Here’s another unintended benefit. With millions of people stuck in isolation, many are using the opportunity to get creative. Many have adopted new hobbies, and are setting up kitchen gardens and learning how to cook. The absence of domestic staff has also inspired many of us to appreciate the dignity of labour. On an intellectual level, it has provided an opportunity to read more books, perhaps ones we would never have had the time or inclination for earlier. Imagine the unexpected joy of hearing world famous opera singer Andrea Bocelli’s “Music for Hope”’ concert echoing across a deserted church in Milan. Over 3.4 million viewers worldwide tuned in to his YouTube performance, the largest audience for a classical music event ever. I have also been privileged to conduct a virtual tour of the world’s biggest galleries, including the famous paintings of the Louvre in Paris and the classic sculptures of the Vatican museum, from the comfort of my couch. Without the lockdown, none of this would have been possible, and certainly not for free. In the scientific arena, the pandemic has led to innovative ideas, medical breakthroughs and speeded up research and possible permanent cures for such outbreaks.
Countries will emerge from this with a great sense of social responsibility and a sharper focus on healthcare and disaster relief, as well as the environment.

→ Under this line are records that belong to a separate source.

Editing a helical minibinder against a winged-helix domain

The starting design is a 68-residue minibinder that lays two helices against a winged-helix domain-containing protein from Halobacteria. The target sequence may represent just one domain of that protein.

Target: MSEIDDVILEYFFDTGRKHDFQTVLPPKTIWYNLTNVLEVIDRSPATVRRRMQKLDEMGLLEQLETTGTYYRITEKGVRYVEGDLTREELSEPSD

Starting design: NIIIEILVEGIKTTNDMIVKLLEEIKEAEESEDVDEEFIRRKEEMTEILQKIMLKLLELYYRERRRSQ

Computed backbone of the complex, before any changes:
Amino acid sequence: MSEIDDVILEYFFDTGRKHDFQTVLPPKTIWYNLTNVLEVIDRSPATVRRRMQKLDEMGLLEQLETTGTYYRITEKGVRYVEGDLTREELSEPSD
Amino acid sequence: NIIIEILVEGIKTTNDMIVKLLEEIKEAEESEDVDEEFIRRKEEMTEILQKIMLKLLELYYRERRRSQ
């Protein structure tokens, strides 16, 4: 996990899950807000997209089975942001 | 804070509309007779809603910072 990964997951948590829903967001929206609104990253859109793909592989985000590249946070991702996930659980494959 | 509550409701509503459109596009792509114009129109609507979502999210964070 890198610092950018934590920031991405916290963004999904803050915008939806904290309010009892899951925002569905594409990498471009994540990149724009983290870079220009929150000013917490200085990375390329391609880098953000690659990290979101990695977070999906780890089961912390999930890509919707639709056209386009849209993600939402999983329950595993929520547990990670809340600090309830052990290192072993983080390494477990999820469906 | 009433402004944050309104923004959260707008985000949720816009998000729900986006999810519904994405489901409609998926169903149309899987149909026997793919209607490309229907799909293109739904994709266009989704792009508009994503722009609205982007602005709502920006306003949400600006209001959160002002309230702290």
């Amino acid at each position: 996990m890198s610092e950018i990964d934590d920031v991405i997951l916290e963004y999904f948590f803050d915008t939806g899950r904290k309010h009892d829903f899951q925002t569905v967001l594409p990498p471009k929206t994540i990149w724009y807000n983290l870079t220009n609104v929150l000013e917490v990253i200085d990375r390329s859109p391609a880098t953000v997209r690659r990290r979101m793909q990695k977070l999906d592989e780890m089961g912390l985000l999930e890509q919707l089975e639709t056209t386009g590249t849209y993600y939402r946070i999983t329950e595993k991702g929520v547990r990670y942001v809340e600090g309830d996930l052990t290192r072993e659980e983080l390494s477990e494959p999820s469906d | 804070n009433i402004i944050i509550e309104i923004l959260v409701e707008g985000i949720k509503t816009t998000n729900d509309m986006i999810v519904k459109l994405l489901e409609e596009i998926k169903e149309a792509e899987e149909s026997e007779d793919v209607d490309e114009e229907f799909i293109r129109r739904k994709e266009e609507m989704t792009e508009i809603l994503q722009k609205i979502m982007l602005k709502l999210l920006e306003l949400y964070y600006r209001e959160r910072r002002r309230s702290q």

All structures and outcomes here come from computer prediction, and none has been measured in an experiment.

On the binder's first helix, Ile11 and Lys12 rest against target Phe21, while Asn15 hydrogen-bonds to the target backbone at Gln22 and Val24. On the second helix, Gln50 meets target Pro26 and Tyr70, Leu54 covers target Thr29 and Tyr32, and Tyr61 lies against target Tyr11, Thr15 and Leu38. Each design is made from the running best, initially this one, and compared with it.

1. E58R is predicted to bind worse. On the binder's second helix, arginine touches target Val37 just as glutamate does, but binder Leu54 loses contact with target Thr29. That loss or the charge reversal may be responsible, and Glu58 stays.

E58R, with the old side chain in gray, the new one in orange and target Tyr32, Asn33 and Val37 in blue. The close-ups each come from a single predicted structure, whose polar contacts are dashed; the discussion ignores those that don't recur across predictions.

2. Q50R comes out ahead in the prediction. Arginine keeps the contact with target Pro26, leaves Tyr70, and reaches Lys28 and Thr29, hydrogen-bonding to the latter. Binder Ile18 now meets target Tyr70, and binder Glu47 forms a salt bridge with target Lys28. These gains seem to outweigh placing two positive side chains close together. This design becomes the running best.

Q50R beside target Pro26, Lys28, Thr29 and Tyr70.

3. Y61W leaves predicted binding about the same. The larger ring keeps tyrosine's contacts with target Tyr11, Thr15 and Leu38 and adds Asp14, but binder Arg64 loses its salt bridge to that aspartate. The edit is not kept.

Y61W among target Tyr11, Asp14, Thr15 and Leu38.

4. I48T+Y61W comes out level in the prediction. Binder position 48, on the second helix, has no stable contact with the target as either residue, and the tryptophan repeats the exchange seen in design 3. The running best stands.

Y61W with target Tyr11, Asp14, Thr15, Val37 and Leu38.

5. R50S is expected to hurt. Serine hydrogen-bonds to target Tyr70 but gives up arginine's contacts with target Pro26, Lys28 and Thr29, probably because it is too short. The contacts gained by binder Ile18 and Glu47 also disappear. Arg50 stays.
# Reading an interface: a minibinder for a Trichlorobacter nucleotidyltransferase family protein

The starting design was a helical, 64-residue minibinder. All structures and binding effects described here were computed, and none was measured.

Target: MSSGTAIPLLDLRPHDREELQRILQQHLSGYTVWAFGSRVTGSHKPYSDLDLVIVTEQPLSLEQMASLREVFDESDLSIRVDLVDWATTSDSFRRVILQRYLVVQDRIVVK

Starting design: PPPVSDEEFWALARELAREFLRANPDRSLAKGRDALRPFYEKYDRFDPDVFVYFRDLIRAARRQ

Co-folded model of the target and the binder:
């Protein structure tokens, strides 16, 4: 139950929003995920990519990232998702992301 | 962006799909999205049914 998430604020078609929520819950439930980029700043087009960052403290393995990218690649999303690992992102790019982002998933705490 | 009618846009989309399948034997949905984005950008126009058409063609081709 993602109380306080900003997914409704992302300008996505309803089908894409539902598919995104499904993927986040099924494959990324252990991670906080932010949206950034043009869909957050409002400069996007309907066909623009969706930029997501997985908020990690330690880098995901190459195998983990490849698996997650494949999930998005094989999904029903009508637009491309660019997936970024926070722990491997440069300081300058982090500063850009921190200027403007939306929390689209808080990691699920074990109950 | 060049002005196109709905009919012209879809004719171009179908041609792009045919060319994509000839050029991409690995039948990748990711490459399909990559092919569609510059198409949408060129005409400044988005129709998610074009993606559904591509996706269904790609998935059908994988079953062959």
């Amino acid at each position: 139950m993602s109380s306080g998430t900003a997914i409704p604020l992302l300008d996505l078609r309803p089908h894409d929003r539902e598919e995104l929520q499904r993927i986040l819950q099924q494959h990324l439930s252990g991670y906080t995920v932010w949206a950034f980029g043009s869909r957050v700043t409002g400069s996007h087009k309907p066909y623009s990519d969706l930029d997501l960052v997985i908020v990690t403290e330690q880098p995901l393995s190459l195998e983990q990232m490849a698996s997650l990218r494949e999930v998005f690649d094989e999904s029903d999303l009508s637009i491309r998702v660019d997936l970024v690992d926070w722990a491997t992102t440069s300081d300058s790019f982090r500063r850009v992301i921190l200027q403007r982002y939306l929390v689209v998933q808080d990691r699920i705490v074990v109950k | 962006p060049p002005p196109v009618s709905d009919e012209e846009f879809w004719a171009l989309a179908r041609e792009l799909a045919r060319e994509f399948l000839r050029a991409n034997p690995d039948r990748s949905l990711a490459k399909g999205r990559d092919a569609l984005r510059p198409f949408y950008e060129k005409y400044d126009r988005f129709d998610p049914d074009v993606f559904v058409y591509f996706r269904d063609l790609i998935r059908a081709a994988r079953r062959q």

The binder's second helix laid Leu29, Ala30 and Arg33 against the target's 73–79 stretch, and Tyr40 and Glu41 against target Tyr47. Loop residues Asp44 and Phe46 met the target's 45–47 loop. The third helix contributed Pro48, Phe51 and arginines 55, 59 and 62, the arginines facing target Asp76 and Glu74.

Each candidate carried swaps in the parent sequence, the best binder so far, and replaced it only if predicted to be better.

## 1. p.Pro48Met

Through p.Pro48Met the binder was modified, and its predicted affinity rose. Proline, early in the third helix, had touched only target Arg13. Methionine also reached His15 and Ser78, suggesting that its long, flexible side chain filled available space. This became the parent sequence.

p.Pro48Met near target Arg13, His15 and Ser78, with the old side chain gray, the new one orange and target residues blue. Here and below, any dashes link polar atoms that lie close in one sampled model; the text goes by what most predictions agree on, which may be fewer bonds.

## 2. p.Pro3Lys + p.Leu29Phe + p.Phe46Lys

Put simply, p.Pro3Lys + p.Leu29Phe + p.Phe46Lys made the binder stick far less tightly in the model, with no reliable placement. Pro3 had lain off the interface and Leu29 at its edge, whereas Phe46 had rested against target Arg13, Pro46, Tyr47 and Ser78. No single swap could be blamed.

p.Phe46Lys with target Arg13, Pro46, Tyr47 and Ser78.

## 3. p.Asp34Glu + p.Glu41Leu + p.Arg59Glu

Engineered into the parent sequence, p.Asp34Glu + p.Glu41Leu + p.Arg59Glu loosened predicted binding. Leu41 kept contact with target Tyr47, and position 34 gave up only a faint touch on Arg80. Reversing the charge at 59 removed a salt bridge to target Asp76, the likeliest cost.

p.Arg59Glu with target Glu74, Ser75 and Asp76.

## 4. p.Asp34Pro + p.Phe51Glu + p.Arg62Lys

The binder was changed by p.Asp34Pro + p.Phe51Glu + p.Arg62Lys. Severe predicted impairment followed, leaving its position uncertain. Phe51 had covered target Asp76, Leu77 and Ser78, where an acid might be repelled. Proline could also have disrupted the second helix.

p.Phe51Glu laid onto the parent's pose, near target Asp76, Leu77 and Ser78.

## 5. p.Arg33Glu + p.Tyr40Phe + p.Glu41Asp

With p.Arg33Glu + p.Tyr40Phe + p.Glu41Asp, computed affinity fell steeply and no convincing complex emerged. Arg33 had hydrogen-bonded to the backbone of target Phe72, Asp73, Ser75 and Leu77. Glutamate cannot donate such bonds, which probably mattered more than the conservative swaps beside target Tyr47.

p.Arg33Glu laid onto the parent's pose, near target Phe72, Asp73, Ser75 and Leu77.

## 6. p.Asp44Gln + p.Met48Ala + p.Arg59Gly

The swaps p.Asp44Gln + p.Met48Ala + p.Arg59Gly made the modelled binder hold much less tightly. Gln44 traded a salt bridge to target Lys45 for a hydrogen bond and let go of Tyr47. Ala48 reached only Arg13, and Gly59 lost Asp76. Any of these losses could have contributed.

One of the most visible outcomes of the pandemic has been the energizing sight of muddy rivers turning crystal clear, the air becoming breathable and birds and wildlife reclaiming the land they were evicted from. It is evident that the enforced lack of vehicles, aircrafts and trains is already had a positive impact on the planet. It could, in some optimistic scenario, become a call for global action and provide a future blueprint for the kind of collective behavior that could be beneficial to people, the planet, and the economy. In India, the COVID-19 curfew has seen the lowest traffic pollution levels on record. If even a quarter of these commuters kept on working from home, the environmental impact would be huge. In New Delhi, official data shows the average concentration of PM 2.5 plunged by 71% in the space of a week. The lessons are obvious, and there to be learnt.
Above all, the prolonged pause in our lives—the longest any of us have experienced—has brought with it questions about what will be deemed necessary and what we can do without. Reckless spending and filling our homes and closets with things we don’t really need will slow, even stop. International travel, especially business travel, is certain to be curtailed in post-Covid times now that we know what can be accomplished via videoconferencing or webcam. Even holiday travel could be curtailed as humans are forced to save for a stormy day, and now they have got used to staying in touch with friends and family using online tools, such as Skype, Zoom and Houseparty. The British author, Sir Michael Morpurgo, recently wrote that with the cooperation he sees around, “with people learning to appreciate others’, he is convinced that the post-Covid world will be a much kinder, gentler one. The pandemic has been such a life-changing moment for everyone, that he could easily be right.